Over the years since the Glazers took the reins at Old Trafford, United fans have lamented the club’s over-emphasis on revenue generation, which relegates footballing affairs to a secondary position.
United fans will therefore be forgiven for being enraged at the club’s latest partnership that, on solid evidence, is almost certainly doomed even before it takes root.
The Red Devils have become the latest Premier League team to release a range of non-fungible tokens (NFTs). Most people associate NFTs to revolve around scammers and plummeting value.
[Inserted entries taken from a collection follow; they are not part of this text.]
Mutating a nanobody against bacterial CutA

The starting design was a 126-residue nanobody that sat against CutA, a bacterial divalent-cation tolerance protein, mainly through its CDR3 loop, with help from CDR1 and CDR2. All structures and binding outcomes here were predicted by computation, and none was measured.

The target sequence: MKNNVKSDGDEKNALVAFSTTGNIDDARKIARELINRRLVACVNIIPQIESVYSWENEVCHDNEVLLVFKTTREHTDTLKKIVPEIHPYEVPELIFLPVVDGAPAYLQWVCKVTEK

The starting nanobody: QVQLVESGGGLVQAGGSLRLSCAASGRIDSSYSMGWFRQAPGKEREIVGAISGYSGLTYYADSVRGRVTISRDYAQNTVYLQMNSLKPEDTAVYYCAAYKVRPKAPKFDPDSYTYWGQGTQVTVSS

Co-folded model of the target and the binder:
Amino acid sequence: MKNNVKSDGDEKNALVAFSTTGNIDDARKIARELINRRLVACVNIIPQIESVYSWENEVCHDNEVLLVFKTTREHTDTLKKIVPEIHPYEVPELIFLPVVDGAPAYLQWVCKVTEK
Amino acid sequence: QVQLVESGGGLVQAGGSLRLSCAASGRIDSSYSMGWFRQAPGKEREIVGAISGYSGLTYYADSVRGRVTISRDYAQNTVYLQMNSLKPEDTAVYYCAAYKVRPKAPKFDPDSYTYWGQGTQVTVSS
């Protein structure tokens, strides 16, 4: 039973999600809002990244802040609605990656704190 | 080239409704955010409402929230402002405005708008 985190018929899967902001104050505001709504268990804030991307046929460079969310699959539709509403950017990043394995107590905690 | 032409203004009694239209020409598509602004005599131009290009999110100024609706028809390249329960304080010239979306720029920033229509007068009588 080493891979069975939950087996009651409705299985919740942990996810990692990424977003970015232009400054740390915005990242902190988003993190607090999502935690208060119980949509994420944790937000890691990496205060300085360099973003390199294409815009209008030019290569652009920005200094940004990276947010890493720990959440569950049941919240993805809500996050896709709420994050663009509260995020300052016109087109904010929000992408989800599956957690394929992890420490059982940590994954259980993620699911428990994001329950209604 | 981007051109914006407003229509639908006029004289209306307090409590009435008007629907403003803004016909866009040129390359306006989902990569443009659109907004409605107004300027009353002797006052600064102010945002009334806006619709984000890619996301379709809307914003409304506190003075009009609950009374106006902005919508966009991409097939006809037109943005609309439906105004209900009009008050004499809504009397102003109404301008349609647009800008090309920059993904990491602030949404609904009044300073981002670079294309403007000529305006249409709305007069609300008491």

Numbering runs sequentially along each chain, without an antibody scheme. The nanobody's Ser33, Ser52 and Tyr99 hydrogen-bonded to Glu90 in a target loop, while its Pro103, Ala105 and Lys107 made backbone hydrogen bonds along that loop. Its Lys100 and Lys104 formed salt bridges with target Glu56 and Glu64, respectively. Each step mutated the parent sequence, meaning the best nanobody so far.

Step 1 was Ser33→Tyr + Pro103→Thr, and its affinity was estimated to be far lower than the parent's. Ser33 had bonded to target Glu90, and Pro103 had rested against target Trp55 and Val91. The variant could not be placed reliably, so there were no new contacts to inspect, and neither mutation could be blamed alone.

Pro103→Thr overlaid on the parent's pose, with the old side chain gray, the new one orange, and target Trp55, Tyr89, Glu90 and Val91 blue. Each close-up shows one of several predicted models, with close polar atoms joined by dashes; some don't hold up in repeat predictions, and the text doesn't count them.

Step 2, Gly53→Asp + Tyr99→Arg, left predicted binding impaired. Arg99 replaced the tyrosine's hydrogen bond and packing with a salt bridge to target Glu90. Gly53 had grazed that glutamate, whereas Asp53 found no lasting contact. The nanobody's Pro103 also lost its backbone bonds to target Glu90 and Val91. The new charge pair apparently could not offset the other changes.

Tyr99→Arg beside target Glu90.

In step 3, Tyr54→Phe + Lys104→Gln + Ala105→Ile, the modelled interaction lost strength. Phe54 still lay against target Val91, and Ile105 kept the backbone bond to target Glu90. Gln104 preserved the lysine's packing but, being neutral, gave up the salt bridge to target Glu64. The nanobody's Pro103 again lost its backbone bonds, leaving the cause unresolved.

This is made worse because cryptocurrency and companies that trade in it, such as FTX, are rapidly tanking and collapsing.
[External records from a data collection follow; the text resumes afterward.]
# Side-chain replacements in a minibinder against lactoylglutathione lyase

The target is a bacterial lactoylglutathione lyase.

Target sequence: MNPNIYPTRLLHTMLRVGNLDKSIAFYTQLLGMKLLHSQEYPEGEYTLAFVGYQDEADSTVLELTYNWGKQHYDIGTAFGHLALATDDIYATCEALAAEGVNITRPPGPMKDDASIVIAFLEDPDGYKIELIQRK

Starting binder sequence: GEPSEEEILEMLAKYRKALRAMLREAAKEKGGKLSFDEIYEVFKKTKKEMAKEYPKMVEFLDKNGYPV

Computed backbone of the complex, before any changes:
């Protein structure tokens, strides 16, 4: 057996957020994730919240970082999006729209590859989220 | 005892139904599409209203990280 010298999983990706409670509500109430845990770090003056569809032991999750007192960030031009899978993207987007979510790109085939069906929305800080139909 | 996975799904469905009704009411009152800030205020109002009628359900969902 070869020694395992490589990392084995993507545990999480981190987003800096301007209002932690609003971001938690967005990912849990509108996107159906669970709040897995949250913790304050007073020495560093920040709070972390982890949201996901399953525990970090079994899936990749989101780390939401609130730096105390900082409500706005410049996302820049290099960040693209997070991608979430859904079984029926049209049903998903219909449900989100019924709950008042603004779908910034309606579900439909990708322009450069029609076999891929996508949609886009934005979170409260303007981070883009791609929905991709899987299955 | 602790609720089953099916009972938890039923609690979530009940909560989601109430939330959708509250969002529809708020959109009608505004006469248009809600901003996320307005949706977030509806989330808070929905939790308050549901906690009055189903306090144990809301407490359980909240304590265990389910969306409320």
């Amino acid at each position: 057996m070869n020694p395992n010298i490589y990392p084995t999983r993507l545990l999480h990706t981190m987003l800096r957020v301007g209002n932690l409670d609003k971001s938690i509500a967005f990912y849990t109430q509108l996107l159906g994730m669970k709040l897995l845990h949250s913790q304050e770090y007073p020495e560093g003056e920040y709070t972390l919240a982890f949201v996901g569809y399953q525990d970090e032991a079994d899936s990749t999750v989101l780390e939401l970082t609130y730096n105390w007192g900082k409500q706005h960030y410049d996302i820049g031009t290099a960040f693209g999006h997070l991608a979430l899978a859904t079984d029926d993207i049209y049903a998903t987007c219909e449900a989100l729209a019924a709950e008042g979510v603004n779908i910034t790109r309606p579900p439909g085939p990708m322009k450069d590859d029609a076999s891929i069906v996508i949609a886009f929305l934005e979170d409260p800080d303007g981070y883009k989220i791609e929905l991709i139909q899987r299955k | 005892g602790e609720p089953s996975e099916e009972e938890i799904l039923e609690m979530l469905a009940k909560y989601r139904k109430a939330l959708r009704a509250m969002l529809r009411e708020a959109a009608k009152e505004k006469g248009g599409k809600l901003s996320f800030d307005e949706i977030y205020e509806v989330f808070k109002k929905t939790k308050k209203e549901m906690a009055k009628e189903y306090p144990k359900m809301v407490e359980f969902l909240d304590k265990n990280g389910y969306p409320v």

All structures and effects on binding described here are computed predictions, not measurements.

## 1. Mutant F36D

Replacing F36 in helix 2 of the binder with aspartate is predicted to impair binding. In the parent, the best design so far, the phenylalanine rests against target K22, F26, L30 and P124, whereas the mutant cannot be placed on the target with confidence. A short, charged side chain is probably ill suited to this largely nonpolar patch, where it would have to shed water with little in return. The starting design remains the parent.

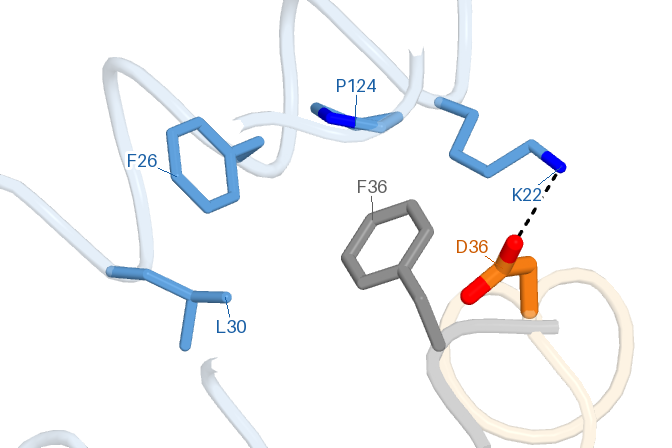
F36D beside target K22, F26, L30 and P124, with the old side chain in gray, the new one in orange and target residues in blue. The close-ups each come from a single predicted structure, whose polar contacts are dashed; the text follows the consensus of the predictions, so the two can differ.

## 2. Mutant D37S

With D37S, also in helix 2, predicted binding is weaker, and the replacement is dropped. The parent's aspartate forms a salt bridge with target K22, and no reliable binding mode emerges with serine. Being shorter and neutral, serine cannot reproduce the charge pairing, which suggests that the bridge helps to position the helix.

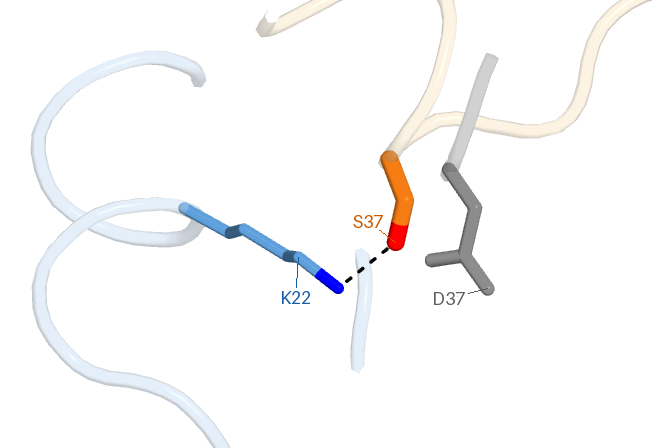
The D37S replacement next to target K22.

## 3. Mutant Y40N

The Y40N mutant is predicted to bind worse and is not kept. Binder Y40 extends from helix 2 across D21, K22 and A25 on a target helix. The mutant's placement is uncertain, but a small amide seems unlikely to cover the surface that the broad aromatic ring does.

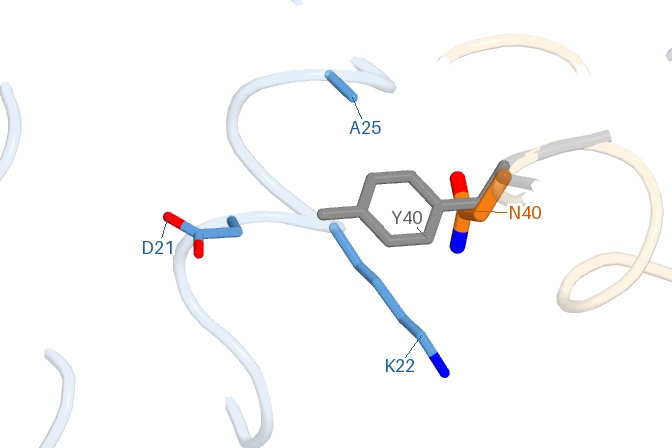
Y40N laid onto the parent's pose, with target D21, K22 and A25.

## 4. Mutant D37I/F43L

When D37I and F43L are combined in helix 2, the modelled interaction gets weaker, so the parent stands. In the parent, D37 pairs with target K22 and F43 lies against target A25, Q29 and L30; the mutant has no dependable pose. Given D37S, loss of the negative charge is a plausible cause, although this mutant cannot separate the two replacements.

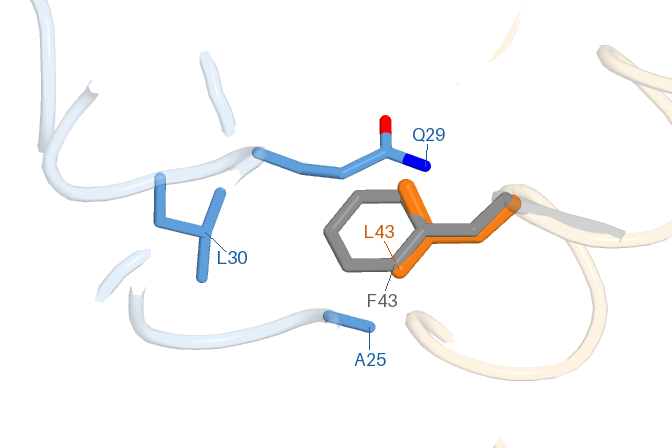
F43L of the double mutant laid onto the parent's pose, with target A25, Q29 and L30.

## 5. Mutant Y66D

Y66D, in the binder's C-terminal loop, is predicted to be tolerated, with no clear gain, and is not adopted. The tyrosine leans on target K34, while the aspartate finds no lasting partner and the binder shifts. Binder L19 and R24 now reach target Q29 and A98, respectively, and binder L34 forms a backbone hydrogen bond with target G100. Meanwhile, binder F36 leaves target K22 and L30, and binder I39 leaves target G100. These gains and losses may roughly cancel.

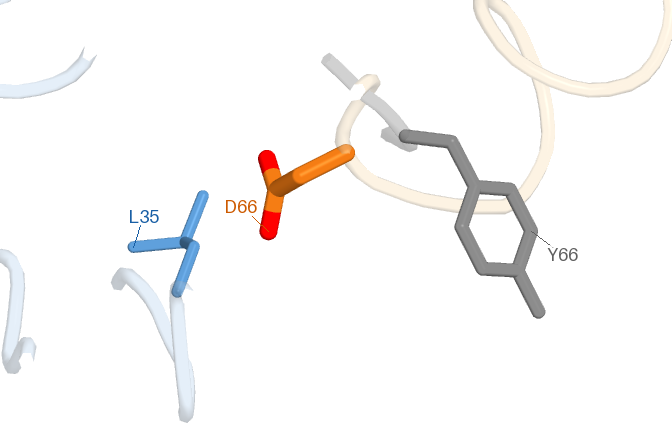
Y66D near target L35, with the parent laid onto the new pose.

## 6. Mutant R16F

Tezos will operate United’s NFT scheme, an organisation that features on the team’s training kit in a deal worth around £20m annually.
The Athletic reports on United’s involvement in cryptocurrency and NFTs, “Manchester United believe this external noise is not relevant to their scheme, which they believe can provide genuinely useful and engaging things to their fans around the world.”
“NFTs in sport are associated with transactions in which fans buy what they think could be a lucrative financial investment, which then rapidly plunges in value, effectively working as a cash transfer from poor to rich.”
“There is no particular evidence sports fans are genuinely interested in NFTs as supposed “collectables” rather than mere vehicles for financial speculation, and few schemes seem to have stood the test of time.”
United have tried to justify its involvement in what from the outside appears to be a doomed venture by saying it will enable supporters from across the world to own digital memorabilia. The club’s charity foundation will also donate a large portion of the proceeds.
Similar schemes have failed in the Premier League. John Terry’s Ape Kids Football Club lost almost all its value despite being popularised by the Chelsea legend on social media.
A report that came out earlier in the year indicated that 19/20 clubs in England’s top flight that engaged in promoting cryptocurrency products saw their value tank.
This includes the Tezos token, which lost around 70% of its value since featuring on United’s training kit.
It sounds ominous that United have entered such a partnership despite a mountain of warnings that urge exercising caution.